Aku menepis perasaan itu sejenak dan bergegas bersiap. Dalam hati, aku sudah memutuskan bahwa aku akan menemui Octa sekali lagi. Bukan untuk terjebak dalam ilusi yang sama, tapi untuk menuntaskan apa yang terasa belum selesai.
—
Malam itu, aku kembali ke klub. Kali ini, aku tiba lebih awal. Suasananya masih sepi, hanya beberapa orang yang duduk di meja dan menikmati minuman mereka. Aku melihat Octa duduk di meja yang sama seperti sebelumnya, tampak sedang berbicara dengan bartender. Dia tampak berbeda malam ini—lebih serius, lebih hening. Saat dia melihatku datang, senyuman tipis muncul di wajahnya.

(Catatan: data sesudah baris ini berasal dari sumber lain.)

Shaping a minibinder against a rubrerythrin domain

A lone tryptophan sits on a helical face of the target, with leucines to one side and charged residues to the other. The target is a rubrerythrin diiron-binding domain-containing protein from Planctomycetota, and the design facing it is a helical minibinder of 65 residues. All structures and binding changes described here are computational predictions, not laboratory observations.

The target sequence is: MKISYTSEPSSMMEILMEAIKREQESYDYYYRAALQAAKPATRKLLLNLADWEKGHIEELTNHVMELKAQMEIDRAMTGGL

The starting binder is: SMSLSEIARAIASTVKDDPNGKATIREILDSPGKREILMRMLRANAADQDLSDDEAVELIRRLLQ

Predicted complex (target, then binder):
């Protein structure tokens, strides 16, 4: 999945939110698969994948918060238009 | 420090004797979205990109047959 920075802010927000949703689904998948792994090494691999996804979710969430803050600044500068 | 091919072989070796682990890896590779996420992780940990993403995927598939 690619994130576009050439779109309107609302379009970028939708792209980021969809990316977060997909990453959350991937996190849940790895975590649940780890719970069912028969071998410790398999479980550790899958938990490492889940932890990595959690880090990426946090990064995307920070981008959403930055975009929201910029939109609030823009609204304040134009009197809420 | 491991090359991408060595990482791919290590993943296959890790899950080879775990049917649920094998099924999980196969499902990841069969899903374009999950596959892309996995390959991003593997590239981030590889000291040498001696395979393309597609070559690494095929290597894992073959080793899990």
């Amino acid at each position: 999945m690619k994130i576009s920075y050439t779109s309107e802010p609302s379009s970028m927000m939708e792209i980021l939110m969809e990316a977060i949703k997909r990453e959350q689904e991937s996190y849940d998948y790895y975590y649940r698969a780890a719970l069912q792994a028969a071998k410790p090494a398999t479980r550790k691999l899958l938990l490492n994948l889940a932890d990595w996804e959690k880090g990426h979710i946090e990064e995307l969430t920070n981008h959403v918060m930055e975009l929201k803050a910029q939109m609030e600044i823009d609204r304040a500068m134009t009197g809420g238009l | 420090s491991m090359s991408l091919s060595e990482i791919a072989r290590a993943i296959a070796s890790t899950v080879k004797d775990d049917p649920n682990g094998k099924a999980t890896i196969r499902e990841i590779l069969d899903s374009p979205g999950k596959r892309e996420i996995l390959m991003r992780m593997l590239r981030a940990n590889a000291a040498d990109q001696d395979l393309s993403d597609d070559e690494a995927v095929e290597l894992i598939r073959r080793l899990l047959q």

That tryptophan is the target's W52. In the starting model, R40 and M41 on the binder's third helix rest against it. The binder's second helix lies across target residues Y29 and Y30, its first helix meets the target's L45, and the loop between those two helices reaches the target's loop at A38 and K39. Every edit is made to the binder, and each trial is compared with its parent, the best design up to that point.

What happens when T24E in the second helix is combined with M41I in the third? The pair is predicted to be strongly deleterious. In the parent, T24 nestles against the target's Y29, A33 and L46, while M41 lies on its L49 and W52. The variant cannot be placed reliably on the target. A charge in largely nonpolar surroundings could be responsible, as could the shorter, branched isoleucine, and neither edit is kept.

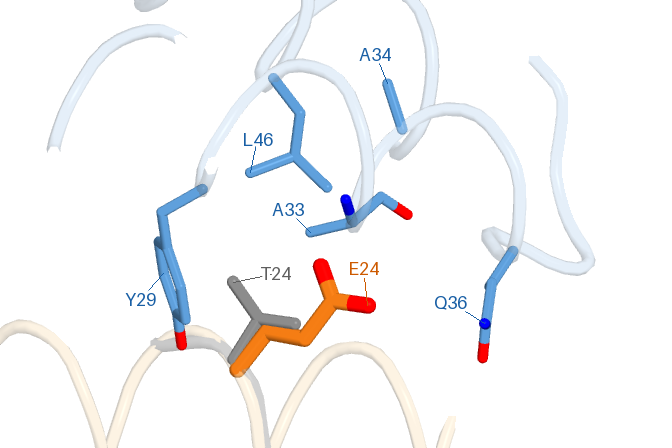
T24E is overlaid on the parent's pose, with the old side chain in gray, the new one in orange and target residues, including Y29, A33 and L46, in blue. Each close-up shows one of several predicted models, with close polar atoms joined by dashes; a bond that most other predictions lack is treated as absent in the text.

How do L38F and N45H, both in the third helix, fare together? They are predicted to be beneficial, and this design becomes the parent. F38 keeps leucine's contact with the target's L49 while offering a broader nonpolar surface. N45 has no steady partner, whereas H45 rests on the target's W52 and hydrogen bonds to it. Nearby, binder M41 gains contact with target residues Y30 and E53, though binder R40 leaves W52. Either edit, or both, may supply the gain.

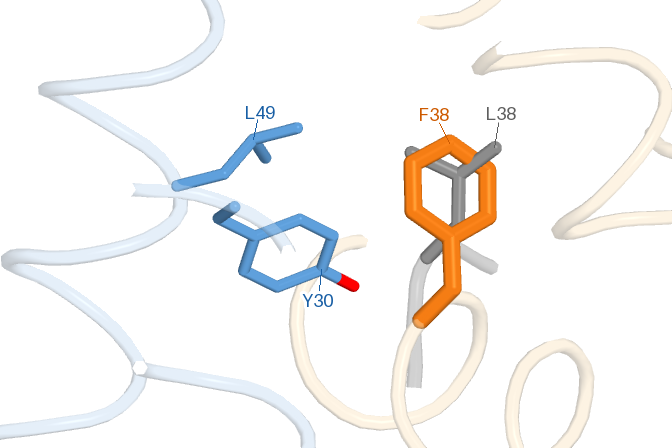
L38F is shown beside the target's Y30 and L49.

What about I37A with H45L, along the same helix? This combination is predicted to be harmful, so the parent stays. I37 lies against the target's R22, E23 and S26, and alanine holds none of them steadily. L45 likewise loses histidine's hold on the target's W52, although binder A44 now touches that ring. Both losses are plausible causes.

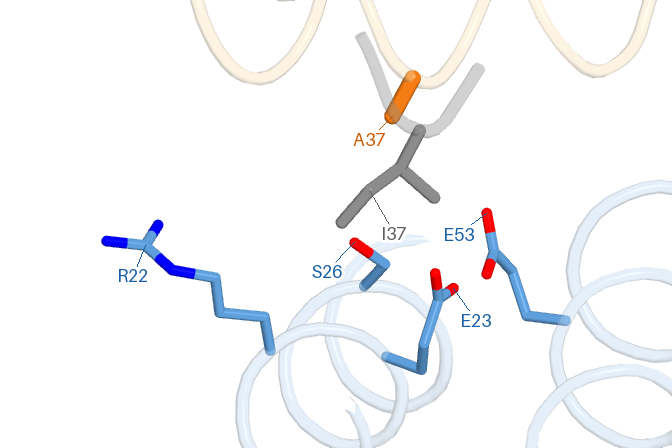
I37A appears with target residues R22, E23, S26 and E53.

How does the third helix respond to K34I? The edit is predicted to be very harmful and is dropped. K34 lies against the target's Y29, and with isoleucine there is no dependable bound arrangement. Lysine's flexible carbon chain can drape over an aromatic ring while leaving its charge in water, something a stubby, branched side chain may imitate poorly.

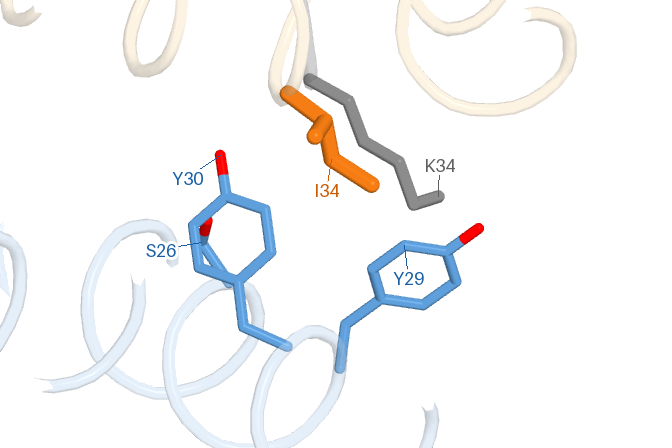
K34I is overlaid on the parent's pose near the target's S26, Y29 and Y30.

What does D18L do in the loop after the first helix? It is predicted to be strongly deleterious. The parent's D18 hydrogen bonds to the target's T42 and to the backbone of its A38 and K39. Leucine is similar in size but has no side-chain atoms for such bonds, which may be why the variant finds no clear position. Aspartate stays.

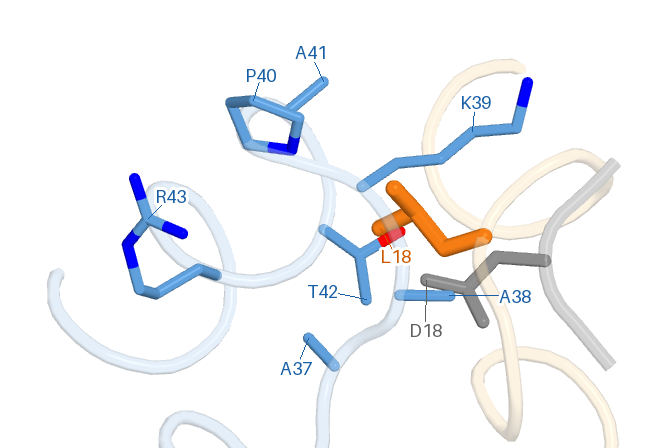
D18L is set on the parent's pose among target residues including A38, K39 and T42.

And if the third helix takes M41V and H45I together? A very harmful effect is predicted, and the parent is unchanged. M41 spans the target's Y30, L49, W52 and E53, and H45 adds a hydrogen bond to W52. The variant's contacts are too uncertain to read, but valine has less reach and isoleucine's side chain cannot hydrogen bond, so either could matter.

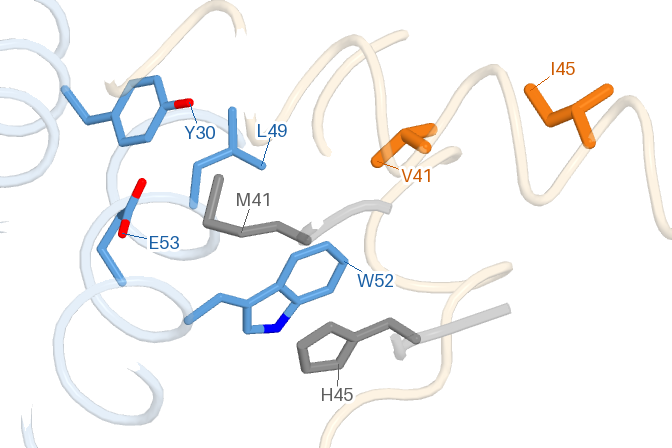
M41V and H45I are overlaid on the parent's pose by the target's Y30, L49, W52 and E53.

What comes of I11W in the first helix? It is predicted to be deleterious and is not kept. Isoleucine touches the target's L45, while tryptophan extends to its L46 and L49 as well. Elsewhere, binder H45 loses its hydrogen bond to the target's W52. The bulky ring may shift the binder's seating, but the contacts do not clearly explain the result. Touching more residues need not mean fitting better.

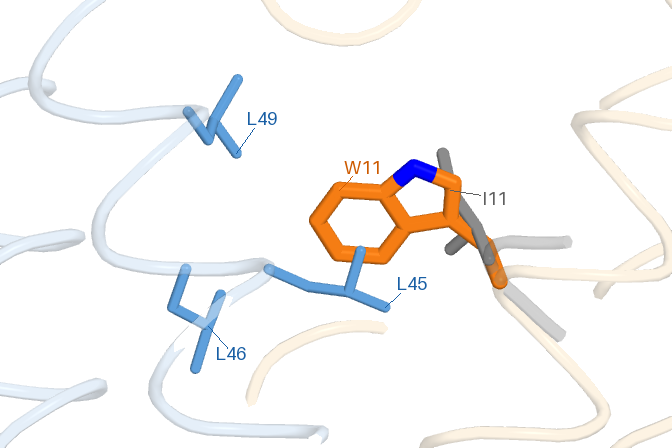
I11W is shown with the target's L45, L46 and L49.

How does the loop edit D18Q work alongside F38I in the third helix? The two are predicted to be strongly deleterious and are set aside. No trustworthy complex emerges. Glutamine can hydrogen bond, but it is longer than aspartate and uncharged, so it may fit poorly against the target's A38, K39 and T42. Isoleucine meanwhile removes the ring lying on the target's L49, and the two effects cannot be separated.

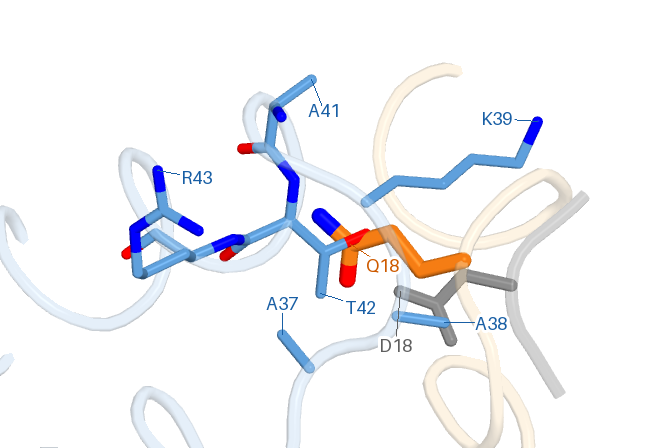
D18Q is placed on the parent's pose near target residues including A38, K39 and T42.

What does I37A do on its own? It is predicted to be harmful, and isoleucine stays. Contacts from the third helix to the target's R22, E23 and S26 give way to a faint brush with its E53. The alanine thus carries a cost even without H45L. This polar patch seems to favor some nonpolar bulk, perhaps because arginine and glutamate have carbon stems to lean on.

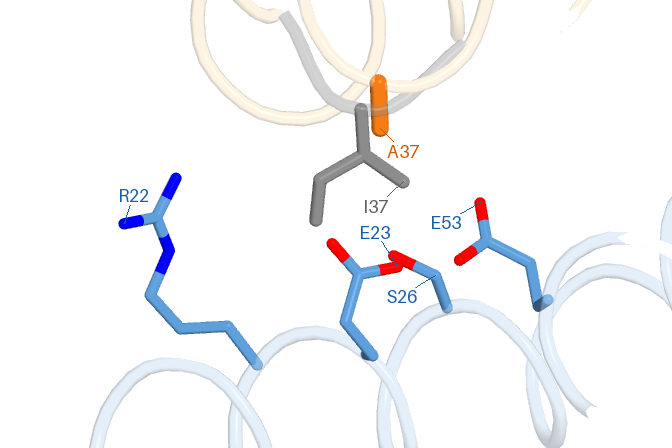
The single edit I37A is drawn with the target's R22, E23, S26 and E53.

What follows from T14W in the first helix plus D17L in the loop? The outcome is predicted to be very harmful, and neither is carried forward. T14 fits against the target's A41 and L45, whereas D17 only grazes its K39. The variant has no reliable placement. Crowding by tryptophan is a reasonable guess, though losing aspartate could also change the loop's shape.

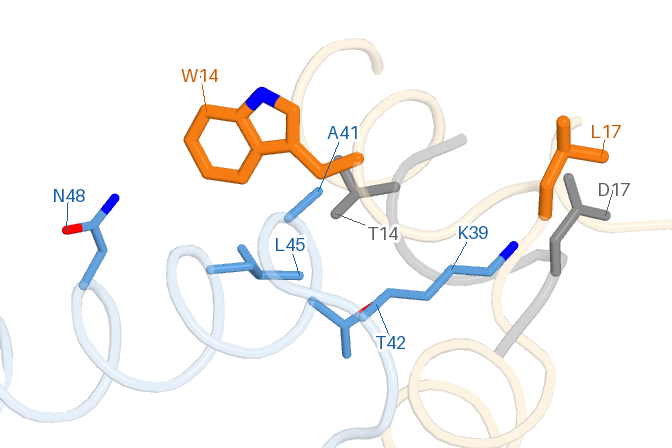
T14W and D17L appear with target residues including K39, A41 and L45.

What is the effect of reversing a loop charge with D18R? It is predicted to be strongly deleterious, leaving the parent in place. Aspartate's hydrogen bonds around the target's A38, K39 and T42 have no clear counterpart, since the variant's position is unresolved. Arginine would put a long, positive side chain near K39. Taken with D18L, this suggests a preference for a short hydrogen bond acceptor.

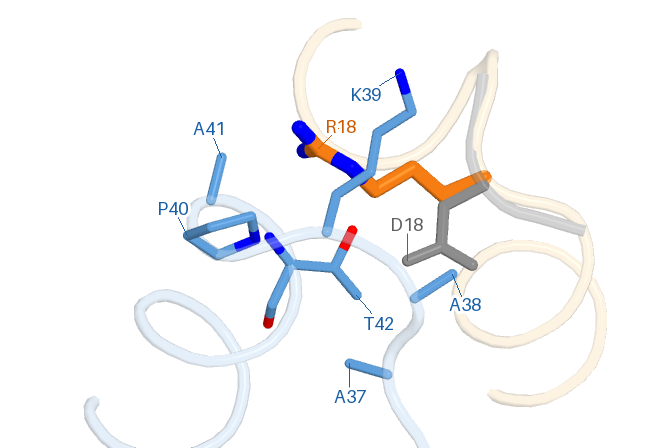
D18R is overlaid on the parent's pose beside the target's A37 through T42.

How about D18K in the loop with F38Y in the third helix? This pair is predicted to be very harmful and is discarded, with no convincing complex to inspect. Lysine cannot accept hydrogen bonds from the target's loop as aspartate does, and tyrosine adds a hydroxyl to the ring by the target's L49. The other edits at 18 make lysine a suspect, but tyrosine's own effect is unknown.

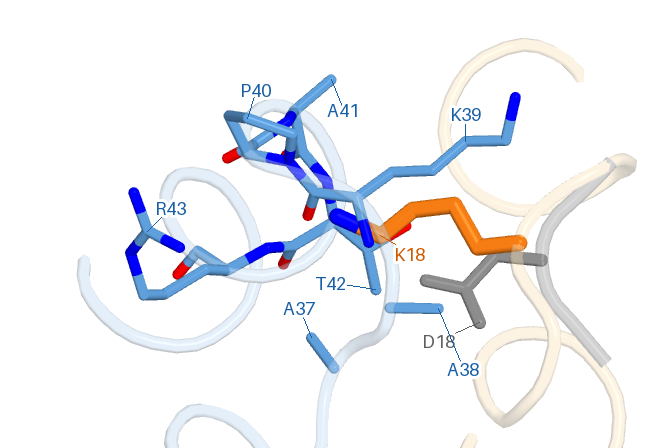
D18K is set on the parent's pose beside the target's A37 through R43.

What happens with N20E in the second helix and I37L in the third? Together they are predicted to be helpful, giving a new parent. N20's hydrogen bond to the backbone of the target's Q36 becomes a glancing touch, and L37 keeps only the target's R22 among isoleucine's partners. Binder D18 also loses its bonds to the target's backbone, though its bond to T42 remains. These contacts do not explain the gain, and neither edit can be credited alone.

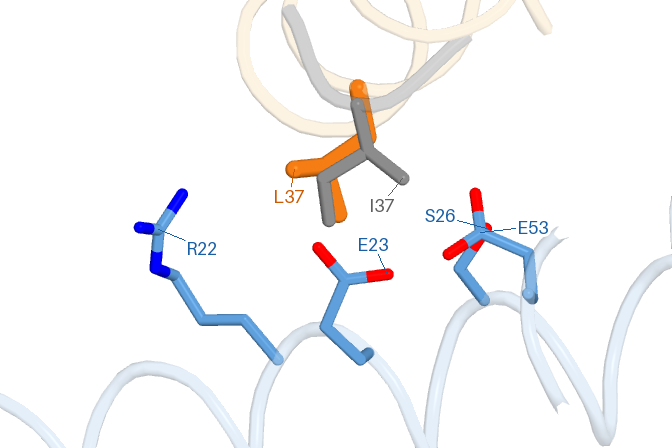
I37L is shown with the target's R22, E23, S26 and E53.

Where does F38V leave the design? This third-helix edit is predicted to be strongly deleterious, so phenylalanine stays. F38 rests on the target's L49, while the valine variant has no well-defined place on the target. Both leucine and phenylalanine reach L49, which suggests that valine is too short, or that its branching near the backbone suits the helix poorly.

“Kau datang lagi, Mas,” sapanya, namun kali ini tanpa nada menggoda seperti biasanya.
Aku duduk di sebelahnya, mengangguk kecil. “Aku merasa ada yang belum selesai.”
Octa mengangkat alisnya. “Selesai? Kau benar-benar berpikir ada yang bisa diselesaikan di sini?”
“Aku tidak tahu,” jawabku jujur. “Tapi aku tidak bisa hanya pergi begitu saja.”
Octa terdiam sejenak, matanya menatap gelas di depannya, seolah mencari sesuatu yang tak bisa diucapkan. Setelah beberapa saat, dia berbicara, suaranya pelan. “Mas, kau terlalu baik untuk tempat seperti ini. Untuk orang seperti aku.”
Aku menatapnya, mencoba memahami maksud di balik kata-katanya. “Apa maksudmu? Kau bilang sendiri, kau terjebak di sini. Kau tak ingin keluar?”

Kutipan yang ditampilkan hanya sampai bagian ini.